On every line of the listing, check for "sequence"; copy the lines that have it.

◇ ◇ ◇ ◇

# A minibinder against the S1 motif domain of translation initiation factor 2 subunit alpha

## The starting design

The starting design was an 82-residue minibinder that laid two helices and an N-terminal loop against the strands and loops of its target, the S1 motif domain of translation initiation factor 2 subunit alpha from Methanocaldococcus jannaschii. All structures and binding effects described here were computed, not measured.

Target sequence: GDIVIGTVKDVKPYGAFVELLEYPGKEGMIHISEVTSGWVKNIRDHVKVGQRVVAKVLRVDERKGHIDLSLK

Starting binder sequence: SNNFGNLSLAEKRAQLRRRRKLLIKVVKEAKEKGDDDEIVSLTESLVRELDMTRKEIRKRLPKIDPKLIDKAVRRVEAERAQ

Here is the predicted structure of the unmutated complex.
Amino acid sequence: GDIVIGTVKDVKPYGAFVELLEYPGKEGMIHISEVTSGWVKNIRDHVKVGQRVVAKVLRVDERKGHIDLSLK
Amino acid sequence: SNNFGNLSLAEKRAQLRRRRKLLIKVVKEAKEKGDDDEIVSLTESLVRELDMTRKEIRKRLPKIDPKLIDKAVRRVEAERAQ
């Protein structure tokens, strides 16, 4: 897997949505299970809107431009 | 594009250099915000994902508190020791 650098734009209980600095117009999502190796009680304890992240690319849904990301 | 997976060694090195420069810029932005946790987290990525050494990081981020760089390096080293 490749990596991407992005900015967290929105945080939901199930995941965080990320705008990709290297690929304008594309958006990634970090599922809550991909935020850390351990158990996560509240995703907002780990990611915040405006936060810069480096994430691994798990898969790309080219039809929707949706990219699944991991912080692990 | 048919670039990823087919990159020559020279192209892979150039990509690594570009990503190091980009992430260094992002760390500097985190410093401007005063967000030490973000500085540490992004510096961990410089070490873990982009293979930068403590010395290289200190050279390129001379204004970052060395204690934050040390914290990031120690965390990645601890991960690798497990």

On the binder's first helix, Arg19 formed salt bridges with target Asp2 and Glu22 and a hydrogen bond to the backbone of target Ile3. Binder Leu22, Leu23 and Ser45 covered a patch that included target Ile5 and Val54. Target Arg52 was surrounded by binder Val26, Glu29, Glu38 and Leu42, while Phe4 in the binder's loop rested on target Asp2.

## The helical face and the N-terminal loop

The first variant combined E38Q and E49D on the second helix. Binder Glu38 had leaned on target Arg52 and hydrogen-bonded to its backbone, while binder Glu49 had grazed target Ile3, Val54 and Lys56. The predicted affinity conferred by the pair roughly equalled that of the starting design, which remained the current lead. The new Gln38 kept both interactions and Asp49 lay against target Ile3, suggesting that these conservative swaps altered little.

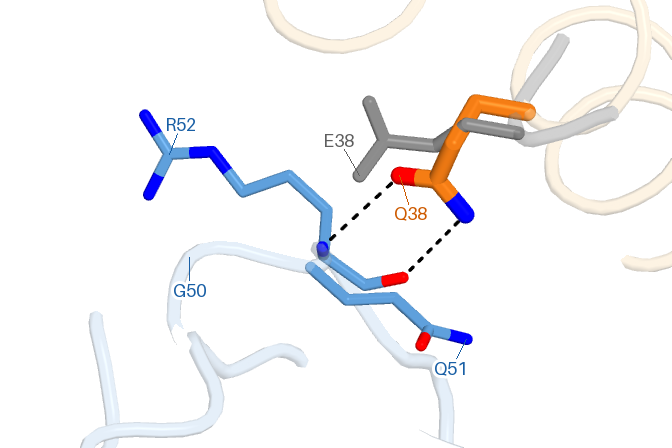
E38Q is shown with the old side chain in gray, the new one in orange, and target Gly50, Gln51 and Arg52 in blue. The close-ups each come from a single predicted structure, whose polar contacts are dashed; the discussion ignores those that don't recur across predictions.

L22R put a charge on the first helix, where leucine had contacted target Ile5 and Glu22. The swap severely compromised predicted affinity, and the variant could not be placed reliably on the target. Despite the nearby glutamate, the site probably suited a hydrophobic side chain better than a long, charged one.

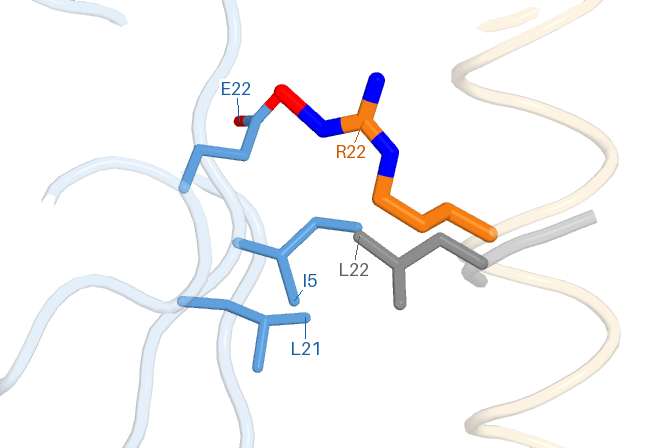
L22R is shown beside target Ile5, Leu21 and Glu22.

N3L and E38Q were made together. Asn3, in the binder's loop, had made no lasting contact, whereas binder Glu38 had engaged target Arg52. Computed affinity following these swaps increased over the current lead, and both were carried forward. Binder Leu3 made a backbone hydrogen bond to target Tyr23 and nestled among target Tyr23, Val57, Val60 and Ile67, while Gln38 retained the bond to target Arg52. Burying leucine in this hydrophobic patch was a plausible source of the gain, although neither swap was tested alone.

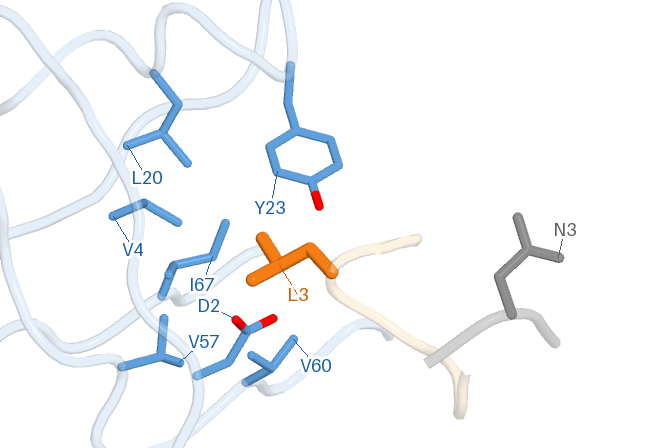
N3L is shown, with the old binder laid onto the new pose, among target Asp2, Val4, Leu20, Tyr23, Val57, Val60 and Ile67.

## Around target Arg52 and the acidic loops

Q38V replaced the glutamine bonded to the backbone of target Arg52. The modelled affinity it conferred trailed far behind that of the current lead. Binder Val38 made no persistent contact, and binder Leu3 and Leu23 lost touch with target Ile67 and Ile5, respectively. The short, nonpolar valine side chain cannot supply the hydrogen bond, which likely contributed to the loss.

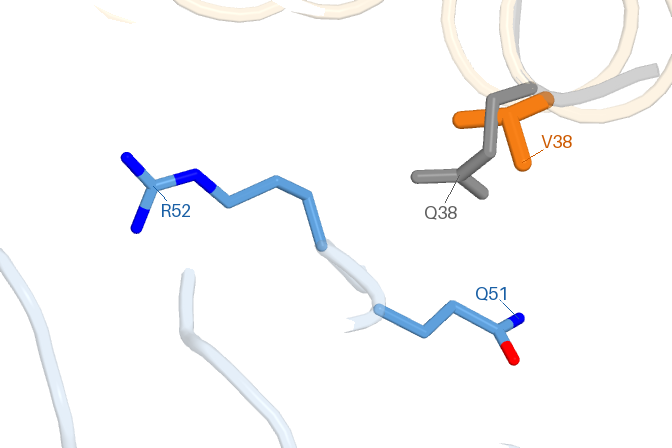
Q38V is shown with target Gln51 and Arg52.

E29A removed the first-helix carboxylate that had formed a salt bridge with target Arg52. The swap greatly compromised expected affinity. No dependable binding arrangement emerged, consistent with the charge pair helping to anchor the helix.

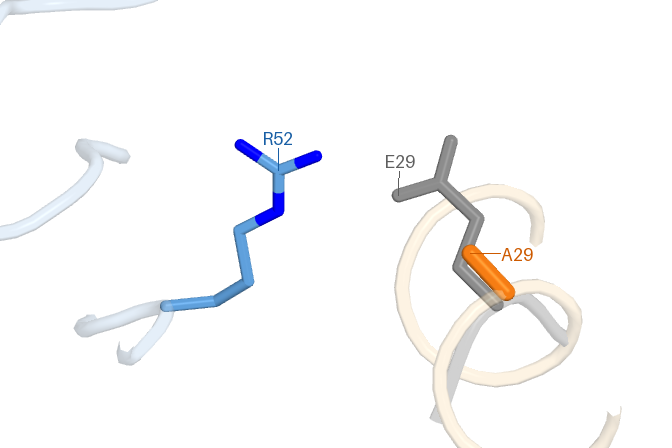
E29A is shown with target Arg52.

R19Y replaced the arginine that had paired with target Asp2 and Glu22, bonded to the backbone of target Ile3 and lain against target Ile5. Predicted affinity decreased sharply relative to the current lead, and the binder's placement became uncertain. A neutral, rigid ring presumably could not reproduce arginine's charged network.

◇ ◇ ◇ ◇

_Written solution_:
Target sequence: GDIVIGTVKDVKPYGAFVELLEYPGKEGMIHISEVTSGWVKNIRDHVKVGQRVVAKVLRVDERKGHIDLSLK
Starting binder sequence: SNNFGNLSLAEKRAQLRRRRKLLIKVVKEAKEKGDDDEIVSLTESLVRELDMTRKEIRKRLPKIDPKLIDKAVRRVEAERAQ
Amino acid sequence: GDIVIGTVKDVKPYGAFVELLEYPGKEGMIHISEVTSGWVKNIRDHVKVGQRVVAKVLRVDERKGHIDLSLK
Amino acid sequence: SNNFGNLSLAEKRAQLRRRRKLLIKVVKEAKEKGDDDEIVSLTESLVRELDMTRKEIRKRLPKIDPKLIDKAVRRVEAERAQ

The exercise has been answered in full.